Bahkan para ilmuwan Jepang meyakini Palung Nankai memiliki beberapa segmen megathrust yang jika seluruh tepian patahan tersebut tergelincir sekaligus mampu menghasilkan gempa berkekuatan hingga 9,1 magnitudo.
Jika kekhawatiran terjadinya gempa yang disampaikan para ahli Jepang tersebut menjadi kenyataan, Daryono mengatakan bisa terjadi gempa dahsyat yang memicu tsunami.
"Jika gempa dahsyat di Megathrust Nankai tersebut benar-benar terjadi dan menimbulkan tsunami maka hal ini perlu kita waspadai, karena tsunami besar di Jepang dapat menjalar hingga wilayah Indonesia," katanya dikutip dari Antara, Senin (12/8/2024).
Megathrust Nankai Mirip dengan Megathrust di Indonesia
Menurut Daryono, Megathrust Nankai mirip dengan setidaknya dua megathrust di Indonesia yang sudah lama tidak melepaskan energinya dalam bentuk gempa.
"Kekhawatiran ilmuwan Jepang terhadap Megathrust Nankai saat ini sama persis yang dirasakan dan dialami oleh ilmuwan Indonesia, khususnya terhadap 'Seismic Gap' Megathrust Selat Sunda (M8,7) dan Megathrust Mentawai-Suberut (M8,9)," ujar Daryono seperti dikutip dari CNN Indonesia Senin (12/8/2024).
"Rilis gempa di kedua segmen megathrust ini boleh dikata 'tinggal menunggu waktu' karena kedua wilayah tersebut sudah ratusan tahun belum terjadi gempa besar," sambungnya.

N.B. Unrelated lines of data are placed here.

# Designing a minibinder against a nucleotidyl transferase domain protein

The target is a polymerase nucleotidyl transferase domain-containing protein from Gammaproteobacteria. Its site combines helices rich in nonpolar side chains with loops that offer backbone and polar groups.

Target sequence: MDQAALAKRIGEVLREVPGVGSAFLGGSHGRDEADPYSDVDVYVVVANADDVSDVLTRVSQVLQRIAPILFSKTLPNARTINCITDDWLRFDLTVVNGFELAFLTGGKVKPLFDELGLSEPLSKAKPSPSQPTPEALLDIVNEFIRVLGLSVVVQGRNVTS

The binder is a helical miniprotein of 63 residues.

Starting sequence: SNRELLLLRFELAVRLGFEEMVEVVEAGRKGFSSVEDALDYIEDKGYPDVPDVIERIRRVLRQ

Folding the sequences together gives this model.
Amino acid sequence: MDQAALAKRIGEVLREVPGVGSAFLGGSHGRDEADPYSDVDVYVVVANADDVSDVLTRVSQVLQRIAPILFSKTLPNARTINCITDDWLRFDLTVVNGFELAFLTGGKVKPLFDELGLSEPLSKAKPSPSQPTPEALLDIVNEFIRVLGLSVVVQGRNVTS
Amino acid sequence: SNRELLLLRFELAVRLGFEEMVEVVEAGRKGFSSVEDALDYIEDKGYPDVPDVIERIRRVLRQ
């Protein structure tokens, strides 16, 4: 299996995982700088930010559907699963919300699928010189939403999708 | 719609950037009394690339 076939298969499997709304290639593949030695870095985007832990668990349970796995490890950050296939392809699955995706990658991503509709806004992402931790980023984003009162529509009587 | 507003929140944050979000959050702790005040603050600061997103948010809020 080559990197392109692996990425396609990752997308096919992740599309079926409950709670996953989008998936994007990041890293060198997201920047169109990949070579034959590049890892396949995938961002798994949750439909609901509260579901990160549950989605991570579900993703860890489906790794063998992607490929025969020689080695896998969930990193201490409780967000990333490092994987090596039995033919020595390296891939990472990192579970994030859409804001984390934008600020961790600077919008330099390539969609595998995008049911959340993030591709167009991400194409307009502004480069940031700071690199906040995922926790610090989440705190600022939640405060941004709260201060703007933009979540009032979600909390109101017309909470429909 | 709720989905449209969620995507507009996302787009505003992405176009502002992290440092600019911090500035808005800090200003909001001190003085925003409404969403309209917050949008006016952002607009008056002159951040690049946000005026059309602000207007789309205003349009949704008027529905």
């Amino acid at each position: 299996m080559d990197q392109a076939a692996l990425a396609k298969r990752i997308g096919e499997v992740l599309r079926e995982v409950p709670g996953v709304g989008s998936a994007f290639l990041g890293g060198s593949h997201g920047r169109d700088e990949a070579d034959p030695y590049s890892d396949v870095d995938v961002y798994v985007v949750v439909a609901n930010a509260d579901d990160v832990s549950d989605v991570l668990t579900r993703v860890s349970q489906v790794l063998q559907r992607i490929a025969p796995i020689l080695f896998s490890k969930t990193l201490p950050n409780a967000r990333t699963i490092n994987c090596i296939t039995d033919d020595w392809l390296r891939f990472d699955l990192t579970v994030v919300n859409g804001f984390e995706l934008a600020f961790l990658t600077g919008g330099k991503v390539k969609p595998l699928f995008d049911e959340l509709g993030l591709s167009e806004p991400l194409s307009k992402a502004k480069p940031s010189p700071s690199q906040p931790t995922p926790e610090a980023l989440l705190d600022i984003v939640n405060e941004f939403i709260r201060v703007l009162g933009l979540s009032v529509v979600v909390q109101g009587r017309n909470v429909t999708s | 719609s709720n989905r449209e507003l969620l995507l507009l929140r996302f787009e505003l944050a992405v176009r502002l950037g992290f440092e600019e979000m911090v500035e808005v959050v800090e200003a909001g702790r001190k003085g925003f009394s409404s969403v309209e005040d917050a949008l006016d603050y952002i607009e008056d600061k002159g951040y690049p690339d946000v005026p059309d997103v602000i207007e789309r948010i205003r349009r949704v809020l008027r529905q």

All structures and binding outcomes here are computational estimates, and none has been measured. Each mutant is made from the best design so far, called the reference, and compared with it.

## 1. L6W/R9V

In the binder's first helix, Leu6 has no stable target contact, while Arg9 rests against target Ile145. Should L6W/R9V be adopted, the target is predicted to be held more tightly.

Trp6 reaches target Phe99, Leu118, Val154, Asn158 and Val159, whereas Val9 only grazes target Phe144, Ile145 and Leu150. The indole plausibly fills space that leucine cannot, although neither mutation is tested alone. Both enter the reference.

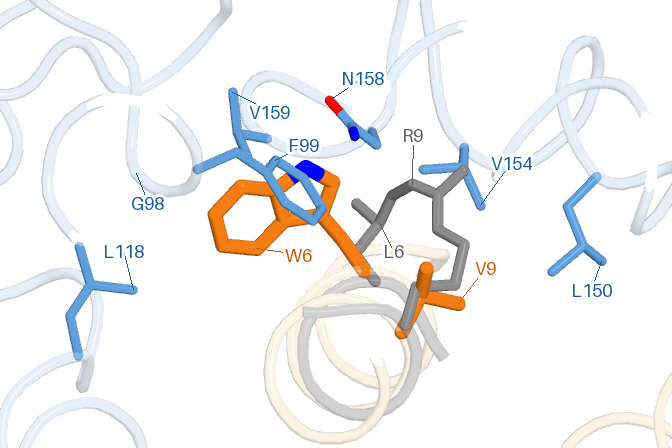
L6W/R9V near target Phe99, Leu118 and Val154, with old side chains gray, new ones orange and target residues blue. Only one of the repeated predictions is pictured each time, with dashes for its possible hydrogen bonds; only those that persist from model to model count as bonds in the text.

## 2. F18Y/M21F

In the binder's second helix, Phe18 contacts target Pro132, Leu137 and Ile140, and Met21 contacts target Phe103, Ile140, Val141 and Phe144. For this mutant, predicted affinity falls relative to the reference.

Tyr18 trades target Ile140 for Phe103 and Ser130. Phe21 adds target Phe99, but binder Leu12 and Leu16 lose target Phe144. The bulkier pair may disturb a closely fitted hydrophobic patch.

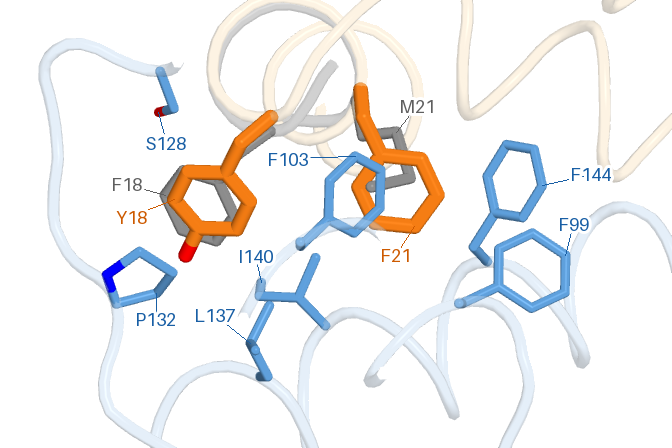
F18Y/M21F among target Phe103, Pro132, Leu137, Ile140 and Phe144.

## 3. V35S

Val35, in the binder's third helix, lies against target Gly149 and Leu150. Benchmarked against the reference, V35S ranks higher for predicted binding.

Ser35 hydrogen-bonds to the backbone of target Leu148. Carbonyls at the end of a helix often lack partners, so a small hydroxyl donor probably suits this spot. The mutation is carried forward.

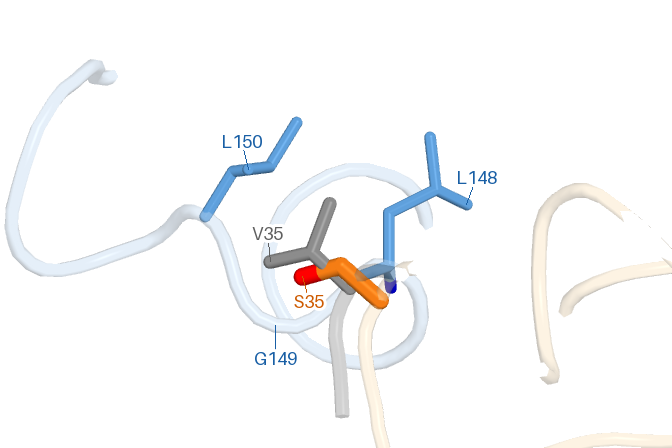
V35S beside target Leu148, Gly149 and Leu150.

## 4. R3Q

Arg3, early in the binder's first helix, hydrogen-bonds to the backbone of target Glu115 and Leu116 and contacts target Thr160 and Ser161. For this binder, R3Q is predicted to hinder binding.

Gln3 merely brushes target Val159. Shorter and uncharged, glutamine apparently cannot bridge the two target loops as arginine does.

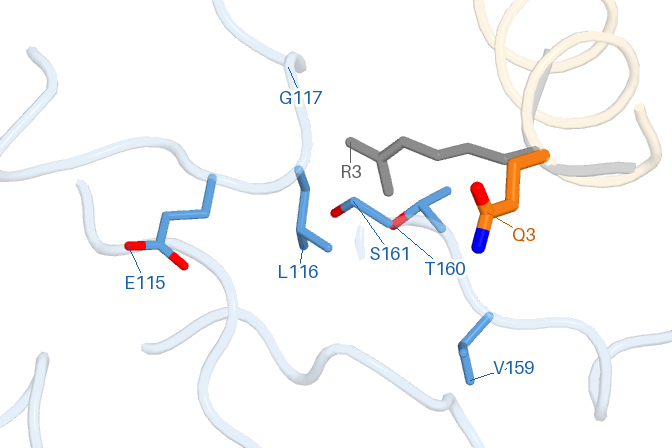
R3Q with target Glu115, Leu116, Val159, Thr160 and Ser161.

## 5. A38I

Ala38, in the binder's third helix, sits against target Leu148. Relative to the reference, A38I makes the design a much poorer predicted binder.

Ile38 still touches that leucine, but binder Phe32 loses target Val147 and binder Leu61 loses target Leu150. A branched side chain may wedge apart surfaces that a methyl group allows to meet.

Berdasarkan Peta Sumber dan Bahaya Gempa Indonesia 2017, kedua segmen megathrust ini terakhir kali gempa lebih dari dua abad silam. Megathrust Selat Sunda, memiliki panjang 280 km, lebar 200 km, dan pergeseran (slip rate) 4 cm per tahun, tercatat pernah 'pecah' pada 1699 dan 1780 dengan Magnitudo 8,5.
Megathrust Mentawai-Siberut, dengan panjang 200 km dan lebar 200 km, serta slip rate 4 cm per tahun, pernah gempa pada 1797 dengan M 8,7 dan pada 1833 dengan M 8,9.
Seperti halnya megathrust Nankai, Daryono menyebut gempa di zona megathrust amat potensial memicu tsunami.
"Karena setiap gempa besar dan dangkal di zona megathrust akan memicu terjadinya patahan dengan mekanisme naik (thrust fault) yang dapat mengganggu kolom air laut (tsunami)," jelasnya.
Mitigasi dari BMKG
Merespons potensi bencana ini, BMKG menyatakan sudah menyiapkan sistem monitoring, prosesing, dan diseminasi informasi gempa bumi dan peringatan dini tsunami.
BMKG juga mengaku telah memberikan edukasi, pelatihan mitigasi, drill, evakuasi, berbasis pemodelan tsunami kepada pemerintah daerah, stakeholder, masyarakat, pelaku usaha pariwisata pantai, industri pantai, dan infrastruktur kritis (pelabuhan dan bandara pantai).
"Semoga upaya kita dalam memitigasi bencana gempa bumi dan tsunami dapat berhasil dengan dapat menekan sekecil mungkin risiko dampak bencana yang mungkin terjadi, bahkan hingga dapat menciptakan zero victim," pungkasnya.